With bonds yielding so little, equities appear to be the only game in town, Klarman continued. The Fed will keep holding interest rates extremely low, leaving investors no choice but to buy stocks, he added. “For now, there are no bubbles, either in sight or over the horizon.”
But for those “with a worry gene,” and who have an understanding that markets can also go down, “there’s more than enough to be concerned about.” Klarman sees artificially high prices everywhere he looks in the stock and bond markets. “A policy of near-zero short-term interest rates continues to distort reality with unknown but worrisome long-term consequences,” he said in the letter. “Even as the Fed begins to taper, the announced plan is so mild and contingent … that we can draw no legitimate conclusions about the Fed’s ability to end QE without severe consequences. … What is the right multiple to pay on juiced corporate earnings? Pretty clearly, lower than otherwise.”
He noted that the Nobel-winning economist Robert Shiller has calculated that the stock market’s price-to-earnings ratio is more than 25, “a level exceeded only three times before – prior to the 1929, 2000 and 2007 market crashes.”
What’s more, Klarman wrote, “a skeptic would have to be blind not to see bubbles inflating in junk bond issuance, credit quality, and yields, not to mention the nosebleed stock market valuations of fashionable companies like Netflix and Tesla.

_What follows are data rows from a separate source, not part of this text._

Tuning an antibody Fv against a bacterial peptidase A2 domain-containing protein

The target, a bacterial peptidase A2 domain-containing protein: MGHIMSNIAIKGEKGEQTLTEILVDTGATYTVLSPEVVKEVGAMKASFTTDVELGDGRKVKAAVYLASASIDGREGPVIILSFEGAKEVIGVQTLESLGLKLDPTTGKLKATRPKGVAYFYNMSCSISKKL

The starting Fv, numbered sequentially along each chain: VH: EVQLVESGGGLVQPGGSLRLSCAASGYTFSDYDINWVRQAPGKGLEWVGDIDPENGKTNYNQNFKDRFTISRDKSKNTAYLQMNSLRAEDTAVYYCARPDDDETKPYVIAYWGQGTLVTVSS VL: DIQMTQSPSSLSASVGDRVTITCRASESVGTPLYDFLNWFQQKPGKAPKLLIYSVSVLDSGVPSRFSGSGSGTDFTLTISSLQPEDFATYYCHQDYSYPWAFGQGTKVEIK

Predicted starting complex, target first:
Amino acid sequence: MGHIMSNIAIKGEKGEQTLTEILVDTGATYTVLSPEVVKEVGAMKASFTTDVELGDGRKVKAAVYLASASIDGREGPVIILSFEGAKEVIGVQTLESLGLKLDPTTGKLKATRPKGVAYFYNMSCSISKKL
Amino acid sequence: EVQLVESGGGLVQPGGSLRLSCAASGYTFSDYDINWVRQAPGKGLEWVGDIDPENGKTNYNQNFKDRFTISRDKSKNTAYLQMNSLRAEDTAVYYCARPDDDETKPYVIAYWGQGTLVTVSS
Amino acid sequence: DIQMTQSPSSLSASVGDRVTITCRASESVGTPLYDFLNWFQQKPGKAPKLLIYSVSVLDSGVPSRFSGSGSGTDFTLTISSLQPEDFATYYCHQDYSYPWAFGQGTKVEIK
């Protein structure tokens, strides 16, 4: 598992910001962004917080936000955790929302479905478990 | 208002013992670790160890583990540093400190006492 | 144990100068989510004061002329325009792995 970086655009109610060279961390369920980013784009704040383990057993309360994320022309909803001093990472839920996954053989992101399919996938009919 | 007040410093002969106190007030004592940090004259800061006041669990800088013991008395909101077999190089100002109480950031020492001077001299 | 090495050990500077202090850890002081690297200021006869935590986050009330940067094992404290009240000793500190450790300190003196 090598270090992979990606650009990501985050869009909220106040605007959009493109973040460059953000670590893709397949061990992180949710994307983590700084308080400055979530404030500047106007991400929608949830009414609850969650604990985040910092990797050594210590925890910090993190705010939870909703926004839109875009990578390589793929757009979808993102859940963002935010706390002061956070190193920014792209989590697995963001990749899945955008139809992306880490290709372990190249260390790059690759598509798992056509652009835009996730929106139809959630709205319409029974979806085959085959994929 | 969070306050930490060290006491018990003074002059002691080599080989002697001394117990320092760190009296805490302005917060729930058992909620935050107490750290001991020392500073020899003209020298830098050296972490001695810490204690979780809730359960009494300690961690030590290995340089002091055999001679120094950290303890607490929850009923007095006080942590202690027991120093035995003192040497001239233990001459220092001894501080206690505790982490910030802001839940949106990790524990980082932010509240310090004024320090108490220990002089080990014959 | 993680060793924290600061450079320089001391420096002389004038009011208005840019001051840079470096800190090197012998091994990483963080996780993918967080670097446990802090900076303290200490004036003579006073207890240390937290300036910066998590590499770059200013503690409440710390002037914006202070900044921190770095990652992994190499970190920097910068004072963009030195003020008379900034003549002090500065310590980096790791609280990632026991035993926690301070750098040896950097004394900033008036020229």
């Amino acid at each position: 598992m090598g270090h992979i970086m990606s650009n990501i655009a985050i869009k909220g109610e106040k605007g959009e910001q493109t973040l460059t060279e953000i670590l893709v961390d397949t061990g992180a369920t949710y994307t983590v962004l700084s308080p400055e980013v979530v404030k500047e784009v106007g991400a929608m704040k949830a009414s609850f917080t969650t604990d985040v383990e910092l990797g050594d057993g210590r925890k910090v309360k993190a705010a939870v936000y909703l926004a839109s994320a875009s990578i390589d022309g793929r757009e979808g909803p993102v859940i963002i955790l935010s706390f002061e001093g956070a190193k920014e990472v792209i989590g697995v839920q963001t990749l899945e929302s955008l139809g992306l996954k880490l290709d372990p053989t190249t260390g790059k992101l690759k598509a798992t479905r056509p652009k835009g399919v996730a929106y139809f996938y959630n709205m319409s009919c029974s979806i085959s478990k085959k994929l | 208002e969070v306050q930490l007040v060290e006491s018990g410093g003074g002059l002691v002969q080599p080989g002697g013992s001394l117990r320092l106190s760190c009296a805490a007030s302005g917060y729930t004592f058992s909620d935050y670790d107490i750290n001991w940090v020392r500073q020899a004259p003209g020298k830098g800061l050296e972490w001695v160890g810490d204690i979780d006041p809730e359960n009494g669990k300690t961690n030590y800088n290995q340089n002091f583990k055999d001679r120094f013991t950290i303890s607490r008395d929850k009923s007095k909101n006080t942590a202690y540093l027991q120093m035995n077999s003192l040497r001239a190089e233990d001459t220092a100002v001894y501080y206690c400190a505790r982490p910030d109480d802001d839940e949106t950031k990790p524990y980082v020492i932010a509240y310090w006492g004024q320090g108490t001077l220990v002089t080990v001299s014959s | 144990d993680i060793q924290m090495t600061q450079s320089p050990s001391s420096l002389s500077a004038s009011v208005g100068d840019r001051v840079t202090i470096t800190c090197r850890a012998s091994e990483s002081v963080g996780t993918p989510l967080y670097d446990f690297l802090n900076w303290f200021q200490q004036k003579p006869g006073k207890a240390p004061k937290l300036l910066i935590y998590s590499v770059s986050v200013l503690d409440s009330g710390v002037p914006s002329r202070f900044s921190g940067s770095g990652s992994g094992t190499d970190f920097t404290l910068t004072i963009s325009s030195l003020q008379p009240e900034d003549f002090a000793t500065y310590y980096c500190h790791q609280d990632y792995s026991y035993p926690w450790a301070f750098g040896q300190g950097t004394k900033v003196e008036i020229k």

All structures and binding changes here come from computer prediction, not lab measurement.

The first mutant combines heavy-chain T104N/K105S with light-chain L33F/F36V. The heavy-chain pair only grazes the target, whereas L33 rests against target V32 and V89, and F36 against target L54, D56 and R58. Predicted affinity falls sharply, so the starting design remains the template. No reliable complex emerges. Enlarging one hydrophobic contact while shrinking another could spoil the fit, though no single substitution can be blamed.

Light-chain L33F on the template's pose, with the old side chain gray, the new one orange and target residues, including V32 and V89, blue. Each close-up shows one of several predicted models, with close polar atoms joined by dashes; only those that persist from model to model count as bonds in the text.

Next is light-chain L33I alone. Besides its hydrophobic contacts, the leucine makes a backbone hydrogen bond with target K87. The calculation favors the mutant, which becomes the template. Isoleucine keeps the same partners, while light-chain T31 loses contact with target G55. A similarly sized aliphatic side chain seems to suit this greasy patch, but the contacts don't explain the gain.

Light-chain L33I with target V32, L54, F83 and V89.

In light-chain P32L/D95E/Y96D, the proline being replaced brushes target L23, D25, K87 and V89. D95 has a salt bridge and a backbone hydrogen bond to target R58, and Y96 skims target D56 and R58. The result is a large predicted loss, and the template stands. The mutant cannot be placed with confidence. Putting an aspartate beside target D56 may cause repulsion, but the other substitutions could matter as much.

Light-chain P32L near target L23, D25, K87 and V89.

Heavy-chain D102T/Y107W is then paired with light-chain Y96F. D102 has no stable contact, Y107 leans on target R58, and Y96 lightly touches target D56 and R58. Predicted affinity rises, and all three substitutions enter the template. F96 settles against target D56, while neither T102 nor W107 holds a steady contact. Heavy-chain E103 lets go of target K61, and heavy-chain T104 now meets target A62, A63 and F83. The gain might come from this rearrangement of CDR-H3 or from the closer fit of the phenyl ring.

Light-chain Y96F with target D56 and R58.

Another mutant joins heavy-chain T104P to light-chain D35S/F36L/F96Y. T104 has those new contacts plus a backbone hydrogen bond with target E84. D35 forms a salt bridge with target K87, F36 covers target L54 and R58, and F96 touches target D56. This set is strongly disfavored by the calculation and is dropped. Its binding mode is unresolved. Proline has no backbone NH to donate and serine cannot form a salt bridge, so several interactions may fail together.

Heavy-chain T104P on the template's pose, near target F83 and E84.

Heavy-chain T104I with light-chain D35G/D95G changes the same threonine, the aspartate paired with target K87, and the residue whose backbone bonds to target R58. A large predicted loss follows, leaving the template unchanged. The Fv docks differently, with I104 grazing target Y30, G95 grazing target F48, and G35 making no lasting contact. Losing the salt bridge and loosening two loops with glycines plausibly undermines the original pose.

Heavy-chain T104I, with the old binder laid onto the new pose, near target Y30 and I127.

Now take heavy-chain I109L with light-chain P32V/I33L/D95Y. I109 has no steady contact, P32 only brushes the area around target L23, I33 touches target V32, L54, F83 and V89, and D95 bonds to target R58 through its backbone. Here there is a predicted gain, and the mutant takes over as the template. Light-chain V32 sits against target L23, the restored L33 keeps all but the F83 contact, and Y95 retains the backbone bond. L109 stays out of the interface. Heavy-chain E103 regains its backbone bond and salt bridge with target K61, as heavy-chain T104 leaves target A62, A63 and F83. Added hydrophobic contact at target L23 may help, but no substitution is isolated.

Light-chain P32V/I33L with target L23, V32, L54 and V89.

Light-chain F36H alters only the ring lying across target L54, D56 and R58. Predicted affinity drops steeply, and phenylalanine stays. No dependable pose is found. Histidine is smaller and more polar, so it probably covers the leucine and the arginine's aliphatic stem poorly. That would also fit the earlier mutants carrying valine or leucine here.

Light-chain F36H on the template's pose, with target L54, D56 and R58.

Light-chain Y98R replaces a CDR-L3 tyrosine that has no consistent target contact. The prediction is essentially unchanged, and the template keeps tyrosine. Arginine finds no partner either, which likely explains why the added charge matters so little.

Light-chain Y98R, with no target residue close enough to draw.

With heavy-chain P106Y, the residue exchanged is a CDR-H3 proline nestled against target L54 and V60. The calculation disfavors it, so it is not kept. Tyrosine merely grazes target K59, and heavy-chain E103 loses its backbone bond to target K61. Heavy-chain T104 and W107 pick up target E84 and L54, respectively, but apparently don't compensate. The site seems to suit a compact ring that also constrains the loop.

The overall picture is one of growing risk and inadequate potential return almost everywhere one looks.”
In “an ominous sign,” he said, there are fewer market bears now than at any time since 1987. “A paucity of bears is one of the most reliable reverse indicators of market psychology,” he continued.
There is also wild speculation in the credit markets, thanks to the Fed’s seemingly endless quantitative easing program. “Even with yields in the cellar, investors snapped up a record $1.1 trillion of high-grade corporate debt in 2013,” Klarman wrote. He pointed out that the issuance of below-investment-grade leveraged loans (bank loans issued to highly leveraged companies) reached $683 billion, topping the 2008 record by almost 15 percent, and that more than half of those were covenant-lite (bank loans with few restrictions on the borrower).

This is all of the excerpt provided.